In Italien sind nach Zeitungsberichten vom Samstag bislang fünf ehemalige Friedenssoldaten an Krebs gestorben, deren Leiden in Verbindung mit dem "Balkan-Syndrom" gestanden habe. Die Militär-Staatsanwaltschaft ermittle in etwa 20 derartigen Fällen. Belgien hatte am Freitag die Staaten der Europäischen Union (EU) aufgefordert, bei der Erforschung des "Balkan-Syndroms" zusammenzuarbeiten. Verteidigungsminister Andre Flahaut forderte seine 14 Amtskollegen auf, über das Problem auf einer Sondersitzung zu beraten. Nach Angaben des belgischen Verteidigungsministeriums sind neun ehemalige Friedenssoldaten an Krebs erkrankt, die in Bosnien und anderen Teilen des ehemaligen Jugoslawien eingesetzt waren. Fünf sollen Presseberichten zufolge gestorben sein."

Heute wurde der sechste Todesfall an Leukämie im Radio bekannt gegeben!

"Das US-Verteidigungsministerium hatte im März erklärt, von den Überresten der Geschosse gehe keine Gefahr für die Gesundheit aus. Die NATO hatte die Urangeschosse als panzerbrechende Munition eingesetzt. Belgien fordert EU-Beratungen über "Balkan-Syndrom"

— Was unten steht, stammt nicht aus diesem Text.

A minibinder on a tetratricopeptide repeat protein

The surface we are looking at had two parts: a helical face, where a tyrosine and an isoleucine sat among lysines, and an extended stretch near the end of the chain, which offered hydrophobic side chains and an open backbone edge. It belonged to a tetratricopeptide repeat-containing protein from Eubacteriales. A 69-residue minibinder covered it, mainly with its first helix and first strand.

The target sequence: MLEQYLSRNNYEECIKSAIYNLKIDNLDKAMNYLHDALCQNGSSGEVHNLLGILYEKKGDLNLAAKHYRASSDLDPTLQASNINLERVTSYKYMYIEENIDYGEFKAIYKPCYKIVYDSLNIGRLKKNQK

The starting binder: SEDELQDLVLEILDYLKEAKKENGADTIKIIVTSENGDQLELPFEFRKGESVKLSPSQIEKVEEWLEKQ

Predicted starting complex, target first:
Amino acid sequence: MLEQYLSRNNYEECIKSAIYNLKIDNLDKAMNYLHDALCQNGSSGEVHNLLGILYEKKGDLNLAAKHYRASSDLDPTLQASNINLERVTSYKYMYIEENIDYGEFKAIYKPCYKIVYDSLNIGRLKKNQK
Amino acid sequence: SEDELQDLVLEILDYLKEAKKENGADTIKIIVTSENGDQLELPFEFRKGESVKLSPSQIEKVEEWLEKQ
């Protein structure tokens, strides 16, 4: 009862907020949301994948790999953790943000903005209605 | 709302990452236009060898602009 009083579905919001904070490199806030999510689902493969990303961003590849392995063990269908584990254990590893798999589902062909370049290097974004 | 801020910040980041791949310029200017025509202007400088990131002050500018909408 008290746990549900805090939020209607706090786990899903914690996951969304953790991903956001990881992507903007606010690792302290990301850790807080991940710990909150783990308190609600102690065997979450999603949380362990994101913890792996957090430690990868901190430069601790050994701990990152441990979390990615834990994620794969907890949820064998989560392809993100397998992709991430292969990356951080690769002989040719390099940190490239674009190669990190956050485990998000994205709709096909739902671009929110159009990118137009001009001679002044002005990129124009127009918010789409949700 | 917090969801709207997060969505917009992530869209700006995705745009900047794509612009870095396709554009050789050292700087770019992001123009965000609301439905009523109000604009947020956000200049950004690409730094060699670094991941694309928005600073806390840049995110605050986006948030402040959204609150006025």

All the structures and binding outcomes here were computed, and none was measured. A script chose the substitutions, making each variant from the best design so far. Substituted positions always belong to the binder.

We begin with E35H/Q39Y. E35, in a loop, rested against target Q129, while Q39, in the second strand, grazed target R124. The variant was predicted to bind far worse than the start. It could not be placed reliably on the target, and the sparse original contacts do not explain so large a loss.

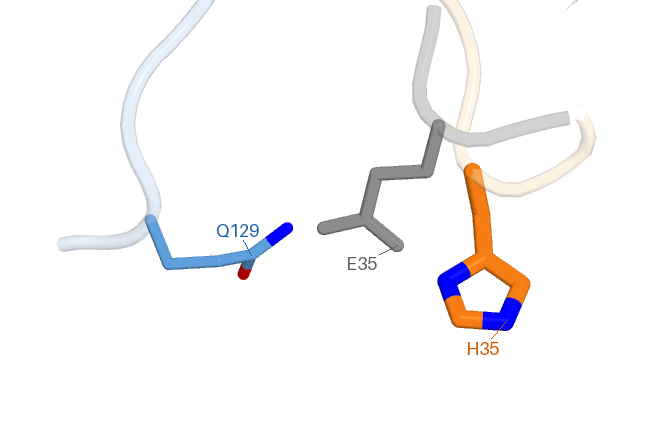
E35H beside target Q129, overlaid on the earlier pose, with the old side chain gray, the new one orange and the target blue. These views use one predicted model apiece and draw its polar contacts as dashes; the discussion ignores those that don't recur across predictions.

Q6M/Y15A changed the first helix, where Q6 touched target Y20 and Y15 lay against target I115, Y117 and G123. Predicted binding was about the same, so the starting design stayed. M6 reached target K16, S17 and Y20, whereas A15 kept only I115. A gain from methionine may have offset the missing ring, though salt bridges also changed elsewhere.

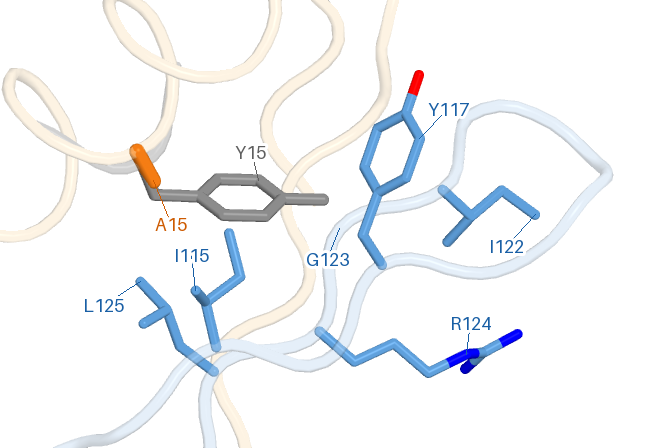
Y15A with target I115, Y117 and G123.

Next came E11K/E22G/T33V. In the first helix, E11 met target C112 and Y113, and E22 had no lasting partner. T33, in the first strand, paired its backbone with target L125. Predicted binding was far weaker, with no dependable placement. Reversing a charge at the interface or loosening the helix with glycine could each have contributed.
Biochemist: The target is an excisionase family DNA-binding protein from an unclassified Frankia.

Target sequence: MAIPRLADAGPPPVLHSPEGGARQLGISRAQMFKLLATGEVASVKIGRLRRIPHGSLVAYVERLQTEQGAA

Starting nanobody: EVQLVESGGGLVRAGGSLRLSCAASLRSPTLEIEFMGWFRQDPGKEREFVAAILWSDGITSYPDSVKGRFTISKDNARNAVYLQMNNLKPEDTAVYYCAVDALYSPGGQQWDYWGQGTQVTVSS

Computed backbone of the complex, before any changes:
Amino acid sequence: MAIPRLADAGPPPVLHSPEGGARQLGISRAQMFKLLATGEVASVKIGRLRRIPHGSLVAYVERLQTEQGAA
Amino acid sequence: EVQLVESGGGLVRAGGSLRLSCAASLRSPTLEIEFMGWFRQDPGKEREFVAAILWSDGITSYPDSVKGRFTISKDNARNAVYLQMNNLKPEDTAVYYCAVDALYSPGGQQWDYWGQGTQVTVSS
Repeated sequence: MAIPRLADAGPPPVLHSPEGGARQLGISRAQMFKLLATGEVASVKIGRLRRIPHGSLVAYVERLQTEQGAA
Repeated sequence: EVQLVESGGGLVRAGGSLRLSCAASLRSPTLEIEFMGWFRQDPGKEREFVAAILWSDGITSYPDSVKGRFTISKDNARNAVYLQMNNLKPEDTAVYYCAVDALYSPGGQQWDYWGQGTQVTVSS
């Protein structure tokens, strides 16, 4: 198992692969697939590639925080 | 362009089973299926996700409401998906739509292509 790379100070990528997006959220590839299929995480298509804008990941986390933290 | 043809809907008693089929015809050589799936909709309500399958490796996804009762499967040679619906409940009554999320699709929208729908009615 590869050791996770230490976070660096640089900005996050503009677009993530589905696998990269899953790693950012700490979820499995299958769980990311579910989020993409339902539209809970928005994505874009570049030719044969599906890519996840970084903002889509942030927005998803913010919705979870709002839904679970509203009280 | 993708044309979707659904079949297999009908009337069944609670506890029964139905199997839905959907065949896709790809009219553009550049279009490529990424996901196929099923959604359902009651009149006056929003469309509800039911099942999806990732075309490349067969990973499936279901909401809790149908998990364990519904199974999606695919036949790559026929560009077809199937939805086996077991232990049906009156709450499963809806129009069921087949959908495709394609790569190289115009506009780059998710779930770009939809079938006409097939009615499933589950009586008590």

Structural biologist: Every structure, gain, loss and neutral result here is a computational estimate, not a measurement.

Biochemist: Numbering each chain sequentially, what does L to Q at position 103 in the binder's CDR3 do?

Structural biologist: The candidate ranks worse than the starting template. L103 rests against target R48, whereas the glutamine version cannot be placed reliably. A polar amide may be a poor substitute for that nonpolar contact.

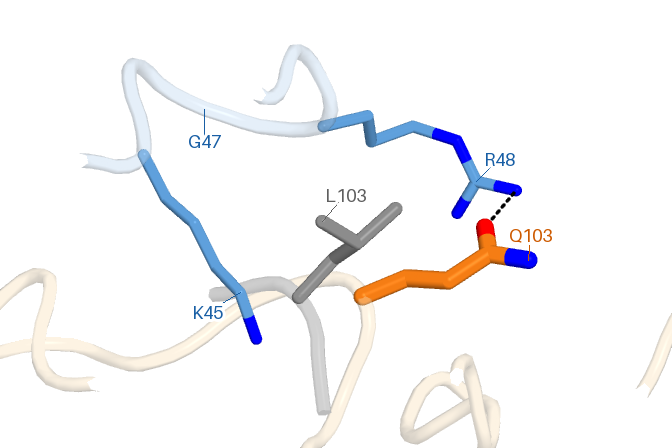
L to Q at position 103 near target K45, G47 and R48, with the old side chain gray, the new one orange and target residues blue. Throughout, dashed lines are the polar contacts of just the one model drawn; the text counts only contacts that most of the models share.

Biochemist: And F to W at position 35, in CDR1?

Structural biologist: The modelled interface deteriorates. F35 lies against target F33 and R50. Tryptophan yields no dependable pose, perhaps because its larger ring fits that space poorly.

"Brüssel (Reuters) - Belgien hat am Freitag die Verteidigungsminister der 15 EU-Staaten zu Beratungen über als "Balkan-Syndrom" bezeichnete Erkrankungen unter ehemaligen Friedenssoldaten und Hilfskräften in Jugoslawien aufgefordert. Der belgische Verteidigungsminister Andre Flahaut wandte sich deshalb an den schwedischen Verteidigungsminister Björn von Sydow, dessen Land am Montag die EU-Ratspräsidenschaft übernimmt. Das belgische Verteidigungsministerium erklärte, die EU-Staaten sollten bei der Erforschung des "Balkan-Sydroms" zusammenarbeiten und gemeinsam weitere Schritte einleiten. Die EU-Verteidigungsminister sollten das Problem auf einer Sondersitzung analysieren.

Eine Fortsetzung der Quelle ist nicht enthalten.